## Directions for this task
Look through the data below and output, unchanged, every line from the one holding "## T52D/S56F" through the one holding "## S101R/L108F", inclusive. Skip the pictures.

Entries taken from a collection
▼

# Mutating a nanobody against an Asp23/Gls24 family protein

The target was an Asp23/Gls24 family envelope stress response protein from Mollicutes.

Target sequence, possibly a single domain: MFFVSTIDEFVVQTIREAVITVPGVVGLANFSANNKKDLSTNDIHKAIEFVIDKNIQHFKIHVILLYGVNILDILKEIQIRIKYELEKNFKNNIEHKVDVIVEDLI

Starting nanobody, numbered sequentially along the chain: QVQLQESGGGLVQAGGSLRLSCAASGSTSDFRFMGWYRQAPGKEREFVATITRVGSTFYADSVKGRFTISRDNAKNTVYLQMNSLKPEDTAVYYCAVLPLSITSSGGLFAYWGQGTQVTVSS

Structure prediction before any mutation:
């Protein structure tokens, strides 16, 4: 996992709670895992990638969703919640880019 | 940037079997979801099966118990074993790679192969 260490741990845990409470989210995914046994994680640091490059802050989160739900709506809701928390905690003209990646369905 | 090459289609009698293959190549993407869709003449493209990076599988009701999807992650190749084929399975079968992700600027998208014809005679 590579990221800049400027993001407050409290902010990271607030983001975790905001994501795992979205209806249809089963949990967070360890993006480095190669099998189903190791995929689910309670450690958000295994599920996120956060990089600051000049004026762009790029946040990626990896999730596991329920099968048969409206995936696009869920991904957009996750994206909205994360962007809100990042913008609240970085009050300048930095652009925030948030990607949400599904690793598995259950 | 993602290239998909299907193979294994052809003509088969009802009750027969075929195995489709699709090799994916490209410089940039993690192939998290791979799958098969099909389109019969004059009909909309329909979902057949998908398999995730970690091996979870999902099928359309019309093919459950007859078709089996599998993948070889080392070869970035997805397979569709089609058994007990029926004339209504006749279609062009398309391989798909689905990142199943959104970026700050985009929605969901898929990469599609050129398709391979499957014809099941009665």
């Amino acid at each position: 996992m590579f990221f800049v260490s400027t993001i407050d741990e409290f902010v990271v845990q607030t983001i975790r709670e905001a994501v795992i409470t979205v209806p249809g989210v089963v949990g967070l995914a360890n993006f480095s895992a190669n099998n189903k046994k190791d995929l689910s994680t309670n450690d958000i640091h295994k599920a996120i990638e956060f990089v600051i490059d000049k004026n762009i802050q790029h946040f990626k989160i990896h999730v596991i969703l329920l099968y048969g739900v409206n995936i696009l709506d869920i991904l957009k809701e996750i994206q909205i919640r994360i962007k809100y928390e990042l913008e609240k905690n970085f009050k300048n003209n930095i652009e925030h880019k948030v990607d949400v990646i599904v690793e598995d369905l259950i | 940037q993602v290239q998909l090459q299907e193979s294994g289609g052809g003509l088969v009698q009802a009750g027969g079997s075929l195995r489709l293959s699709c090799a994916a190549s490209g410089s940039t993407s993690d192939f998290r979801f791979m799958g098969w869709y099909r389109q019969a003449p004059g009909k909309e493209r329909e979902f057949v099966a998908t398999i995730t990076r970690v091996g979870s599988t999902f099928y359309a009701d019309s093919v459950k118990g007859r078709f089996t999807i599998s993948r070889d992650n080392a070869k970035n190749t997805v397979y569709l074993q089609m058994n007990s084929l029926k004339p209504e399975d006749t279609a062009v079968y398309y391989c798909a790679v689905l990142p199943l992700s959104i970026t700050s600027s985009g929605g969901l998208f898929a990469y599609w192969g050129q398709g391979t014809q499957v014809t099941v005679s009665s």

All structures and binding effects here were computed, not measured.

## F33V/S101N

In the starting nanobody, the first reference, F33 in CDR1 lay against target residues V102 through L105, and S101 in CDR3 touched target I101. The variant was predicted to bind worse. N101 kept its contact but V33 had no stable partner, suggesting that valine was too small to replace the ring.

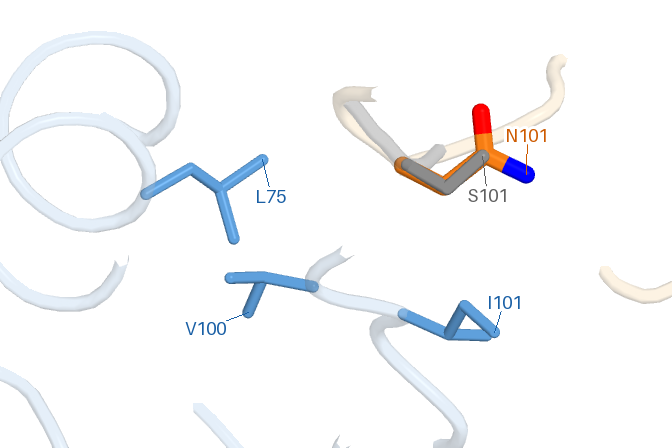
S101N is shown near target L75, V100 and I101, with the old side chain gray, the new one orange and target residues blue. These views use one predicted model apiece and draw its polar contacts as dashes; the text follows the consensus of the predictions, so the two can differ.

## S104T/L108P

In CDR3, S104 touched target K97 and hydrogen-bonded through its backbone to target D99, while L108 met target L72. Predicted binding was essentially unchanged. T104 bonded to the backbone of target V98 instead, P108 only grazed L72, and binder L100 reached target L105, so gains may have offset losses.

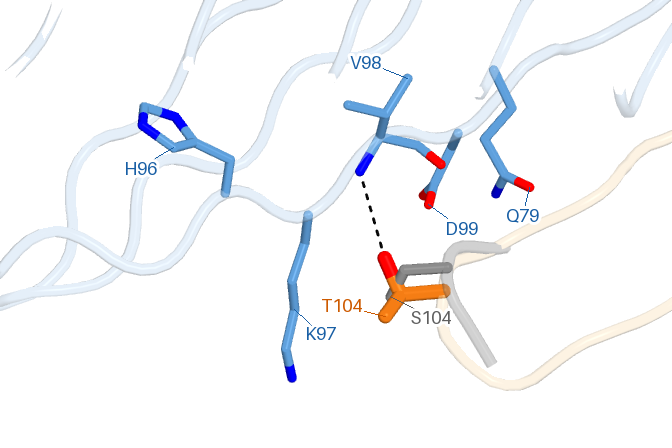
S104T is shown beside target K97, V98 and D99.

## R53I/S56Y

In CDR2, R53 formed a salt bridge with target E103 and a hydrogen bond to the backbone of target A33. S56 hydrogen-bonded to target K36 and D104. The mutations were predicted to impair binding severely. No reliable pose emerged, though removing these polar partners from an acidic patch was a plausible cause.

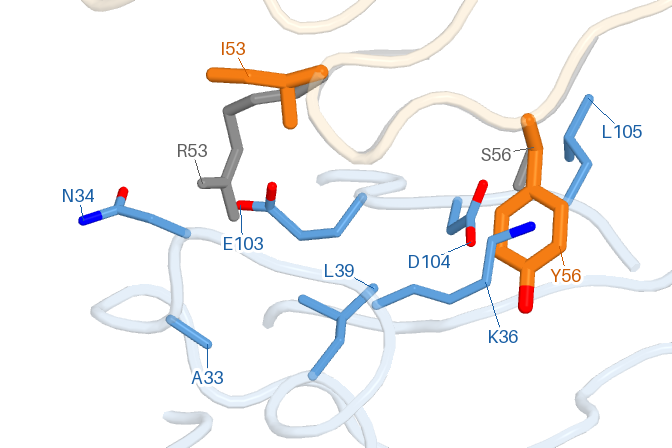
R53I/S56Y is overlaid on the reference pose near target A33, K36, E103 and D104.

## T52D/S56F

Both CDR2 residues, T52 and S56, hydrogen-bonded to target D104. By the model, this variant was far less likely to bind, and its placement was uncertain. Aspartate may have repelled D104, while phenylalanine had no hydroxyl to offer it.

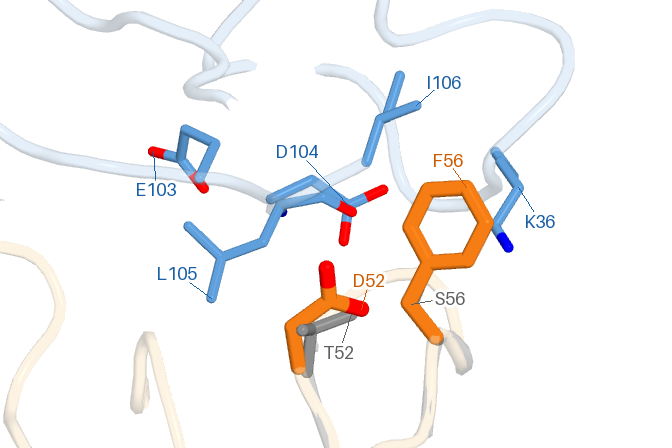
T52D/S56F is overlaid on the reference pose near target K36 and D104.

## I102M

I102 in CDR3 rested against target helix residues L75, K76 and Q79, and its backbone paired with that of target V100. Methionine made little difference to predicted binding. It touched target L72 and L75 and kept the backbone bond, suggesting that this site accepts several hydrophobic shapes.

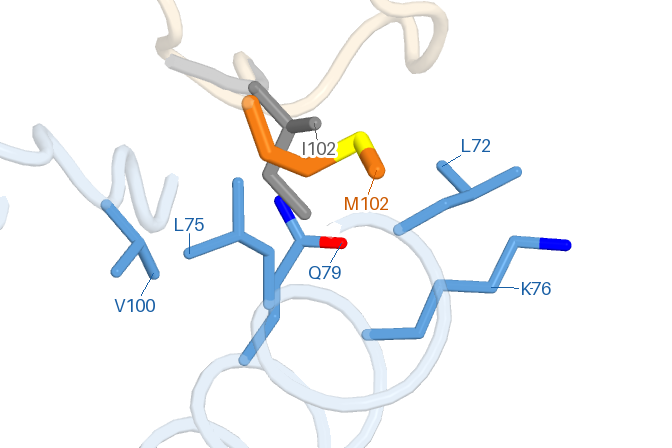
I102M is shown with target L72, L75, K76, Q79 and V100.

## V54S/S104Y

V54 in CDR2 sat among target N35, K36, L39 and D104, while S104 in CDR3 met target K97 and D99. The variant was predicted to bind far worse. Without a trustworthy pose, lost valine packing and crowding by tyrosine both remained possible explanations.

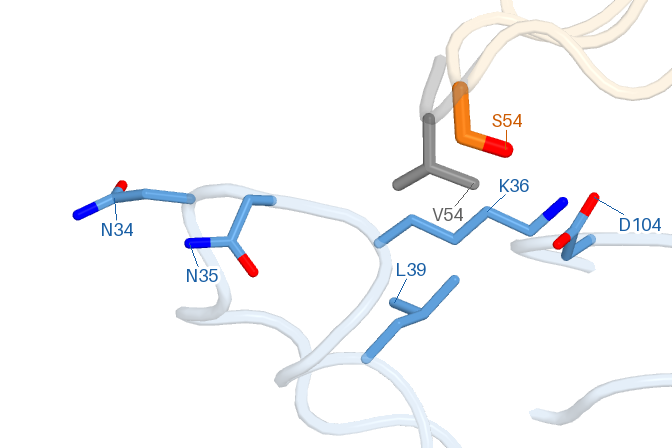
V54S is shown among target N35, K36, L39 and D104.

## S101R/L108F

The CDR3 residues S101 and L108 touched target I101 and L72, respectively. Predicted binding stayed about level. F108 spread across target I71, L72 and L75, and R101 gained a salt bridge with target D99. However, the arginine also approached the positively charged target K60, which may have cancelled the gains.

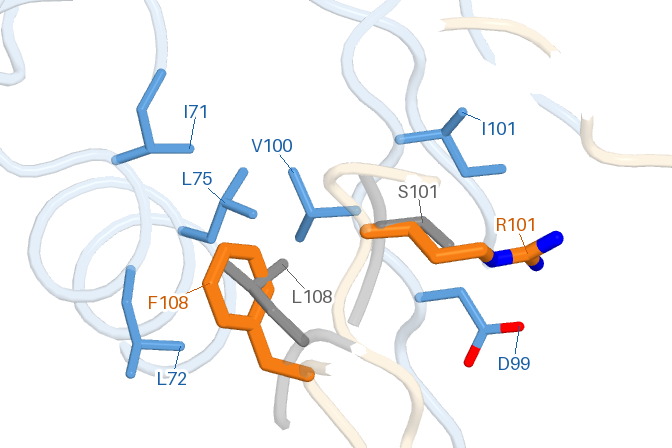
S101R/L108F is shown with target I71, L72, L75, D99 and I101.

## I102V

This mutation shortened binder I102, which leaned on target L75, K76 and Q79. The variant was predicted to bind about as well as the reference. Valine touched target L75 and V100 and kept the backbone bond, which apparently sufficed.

▲

## Answer below
## T52D/S56F

Both CDR2 residues, T52 and S56, hydrogen-bonded to target D104. By the model, this variant was far less likely to bind, and its placement was uncertain. Aspartate may have repelled D104, while phenylalanine had no hydroxyl to offer it.

T52D/S56F is overlaid on the reference pose near target K36 and D104.

## I102M

I102 in CDR3 rested against target helix residues L75, K76 and Q79, and its backbone paired with that of target V100. Methionine made little difference to predicted binding. It touched target L72 and L75 and kept the backbone bond, suggesting that this site accepts several hydrophobic shapes.

I102M is shown with target L72, L75, K76, Q79 and V100.

## V54S/S104Y

V54 in CDR2 sat among target N35, K36, L39 and D104, while S104 in CDR3 met target K97 and D99. The variant was predicted to bind far worse. Without a trustworthy pose, lost valine packing and crowding by tyrosine both remained possible explanations.

V54S is shown among target N35, K36, L39 and D104.

## S101R/L108F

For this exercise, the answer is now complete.